Vaginal dysbiosis advocates burgeoning of devious human vaginal pathobionts like Candida species that possess multiple virulence properties and metabolic flexibility to cause infections. Inevitably, antifungal resistance may emerge due to their innate nature (e.g., biofilm formation), which assists in their virulence as well as the formation of persister cells after dispersal. In consequence, the phenomenon of biofilm involvement in vulvovaginal candidiasis (VVC) and its recurrence is becoming paramount. Lactic acid bacteria and their derivatives have proven to be hostile to Candida species. Here, we throw more light on the potency of the derivatives, i.e., cell-free supernatant (CFS) produced by an indigenously isolated vaginal Lactobacillus strain, Limosilactobacillus reuteri 29A. In the present study, we investigated the antibiofilm and antagonistic effects of L. reuteri 29A CFS, against biofilms of Candida species and in murine model of vulvovaginal candidiasis. In our in vitro biofilm study, the CFS disrupted and inhibited preformed biofilms of C. albicans and C. glabrata.
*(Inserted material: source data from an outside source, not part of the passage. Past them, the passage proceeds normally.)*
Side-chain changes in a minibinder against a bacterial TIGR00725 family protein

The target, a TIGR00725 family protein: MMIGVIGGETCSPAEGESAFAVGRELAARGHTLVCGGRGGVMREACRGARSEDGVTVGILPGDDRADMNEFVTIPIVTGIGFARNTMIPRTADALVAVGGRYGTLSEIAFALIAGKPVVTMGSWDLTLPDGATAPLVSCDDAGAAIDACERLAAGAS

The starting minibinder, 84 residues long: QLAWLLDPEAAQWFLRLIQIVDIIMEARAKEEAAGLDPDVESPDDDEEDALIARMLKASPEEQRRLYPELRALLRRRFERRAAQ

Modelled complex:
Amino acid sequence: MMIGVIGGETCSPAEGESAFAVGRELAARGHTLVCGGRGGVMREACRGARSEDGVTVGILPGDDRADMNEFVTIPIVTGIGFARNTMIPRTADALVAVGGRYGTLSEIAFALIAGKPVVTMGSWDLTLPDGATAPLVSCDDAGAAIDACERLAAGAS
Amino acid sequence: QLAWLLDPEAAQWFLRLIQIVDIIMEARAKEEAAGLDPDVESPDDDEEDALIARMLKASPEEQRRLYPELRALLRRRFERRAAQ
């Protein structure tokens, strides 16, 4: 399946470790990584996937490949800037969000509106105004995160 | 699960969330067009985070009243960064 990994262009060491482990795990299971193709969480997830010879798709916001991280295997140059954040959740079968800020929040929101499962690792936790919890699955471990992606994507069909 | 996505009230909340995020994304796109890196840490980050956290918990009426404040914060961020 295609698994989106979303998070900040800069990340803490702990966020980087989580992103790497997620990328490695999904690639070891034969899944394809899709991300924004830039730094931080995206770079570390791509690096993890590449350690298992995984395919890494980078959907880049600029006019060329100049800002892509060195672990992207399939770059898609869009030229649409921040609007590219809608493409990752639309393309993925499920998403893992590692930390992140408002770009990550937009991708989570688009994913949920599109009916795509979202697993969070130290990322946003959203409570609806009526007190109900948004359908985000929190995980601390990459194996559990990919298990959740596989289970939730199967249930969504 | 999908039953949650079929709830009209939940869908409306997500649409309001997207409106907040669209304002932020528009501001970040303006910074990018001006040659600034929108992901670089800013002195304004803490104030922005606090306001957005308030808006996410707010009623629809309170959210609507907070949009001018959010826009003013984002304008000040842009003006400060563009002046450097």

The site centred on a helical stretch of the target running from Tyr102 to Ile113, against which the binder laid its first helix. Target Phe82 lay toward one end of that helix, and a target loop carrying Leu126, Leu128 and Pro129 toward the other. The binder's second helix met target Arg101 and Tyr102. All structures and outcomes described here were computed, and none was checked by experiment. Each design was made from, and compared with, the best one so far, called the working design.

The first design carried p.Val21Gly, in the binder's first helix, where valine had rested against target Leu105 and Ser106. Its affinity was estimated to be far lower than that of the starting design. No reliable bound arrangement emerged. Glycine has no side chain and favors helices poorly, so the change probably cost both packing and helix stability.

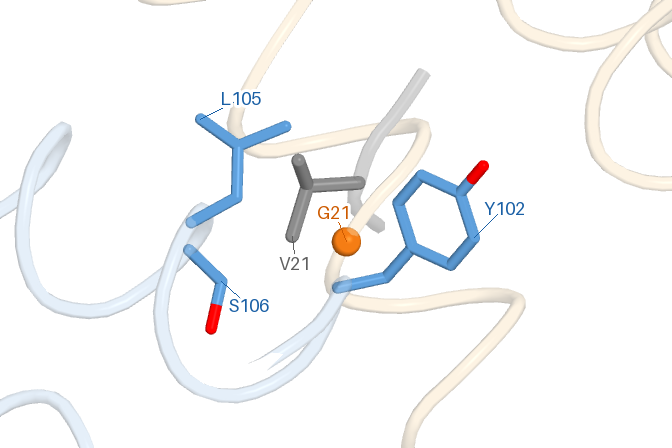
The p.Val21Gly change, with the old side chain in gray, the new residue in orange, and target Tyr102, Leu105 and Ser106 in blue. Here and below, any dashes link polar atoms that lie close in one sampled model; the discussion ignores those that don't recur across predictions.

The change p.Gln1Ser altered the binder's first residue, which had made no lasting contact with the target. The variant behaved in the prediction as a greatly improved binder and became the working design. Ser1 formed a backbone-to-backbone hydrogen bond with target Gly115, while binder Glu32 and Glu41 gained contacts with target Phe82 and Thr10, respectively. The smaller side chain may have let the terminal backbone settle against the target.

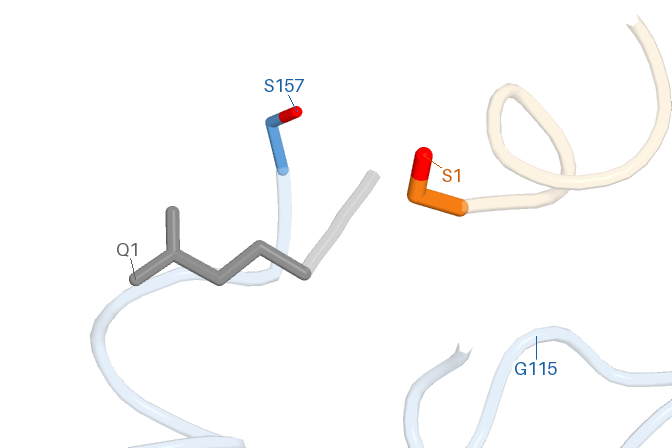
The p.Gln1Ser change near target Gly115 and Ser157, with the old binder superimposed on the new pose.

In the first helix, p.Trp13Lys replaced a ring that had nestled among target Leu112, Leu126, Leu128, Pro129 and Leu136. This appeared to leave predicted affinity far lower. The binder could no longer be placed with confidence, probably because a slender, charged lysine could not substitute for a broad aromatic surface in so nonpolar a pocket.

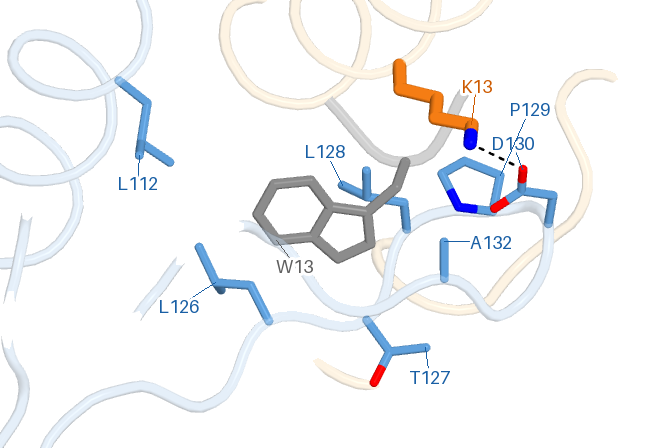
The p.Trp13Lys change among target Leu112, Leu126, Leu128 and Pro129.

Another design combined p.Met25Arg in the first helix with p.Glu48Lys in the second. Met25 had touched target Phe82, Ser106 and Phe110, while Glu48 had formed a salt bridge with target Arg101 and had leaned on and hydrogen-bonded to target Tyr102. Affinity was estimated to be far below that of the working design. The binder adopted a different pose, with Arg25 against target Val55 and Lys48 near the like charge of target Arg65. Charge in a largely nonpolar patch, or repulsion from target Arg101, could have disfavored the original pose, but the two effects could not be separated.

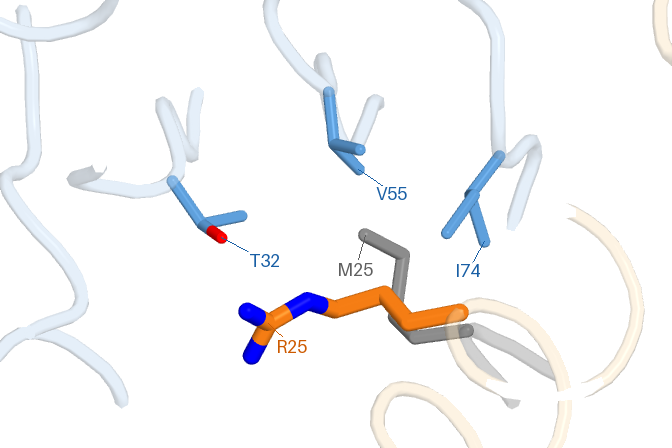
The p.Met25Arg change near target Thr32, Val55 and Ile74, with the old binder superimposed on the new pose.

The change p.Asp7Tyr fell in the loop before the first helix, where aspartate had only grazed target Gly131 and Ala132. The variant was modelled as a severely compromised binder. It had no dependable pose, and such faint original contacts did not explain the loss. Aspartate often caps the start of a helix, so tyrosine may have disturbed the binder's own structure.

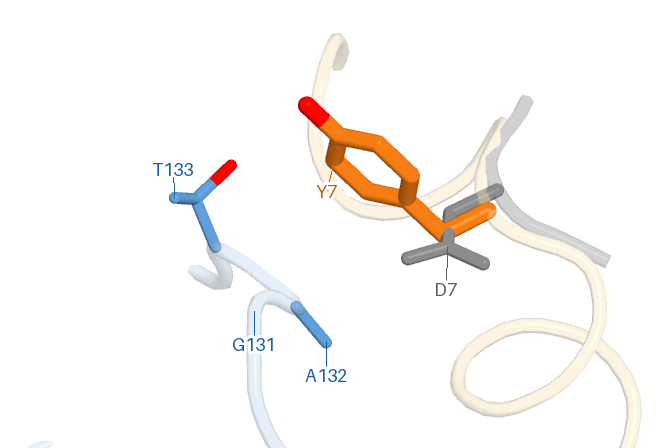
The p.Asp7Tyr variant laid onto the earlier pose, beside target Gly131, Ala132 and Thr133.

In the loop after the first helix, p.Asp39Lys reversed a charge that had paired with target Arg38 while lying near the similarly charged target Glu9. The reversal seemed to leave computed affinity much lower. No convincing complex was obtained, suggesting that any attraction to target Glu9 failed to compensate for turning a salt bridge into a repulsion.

Scanning electron microscopy displayed the destruction of preformed biofilms and impediment of C. albicans morphogenesis by the CFS. Gas chromatography-mass spectrometry analysis showed multiple key compounds that may act singly or synergistically. In vivo, the CFS showed no collateral damage to uninfected mice; the integrity of infected vaginal tissues was restored by the administration of the CFS as seen from the cytological, histopathological, and electron microscopical analyses. The results of this study document the potential use of CFS as an adjuvant or prophylactic option in addressing vaginal fungal infections.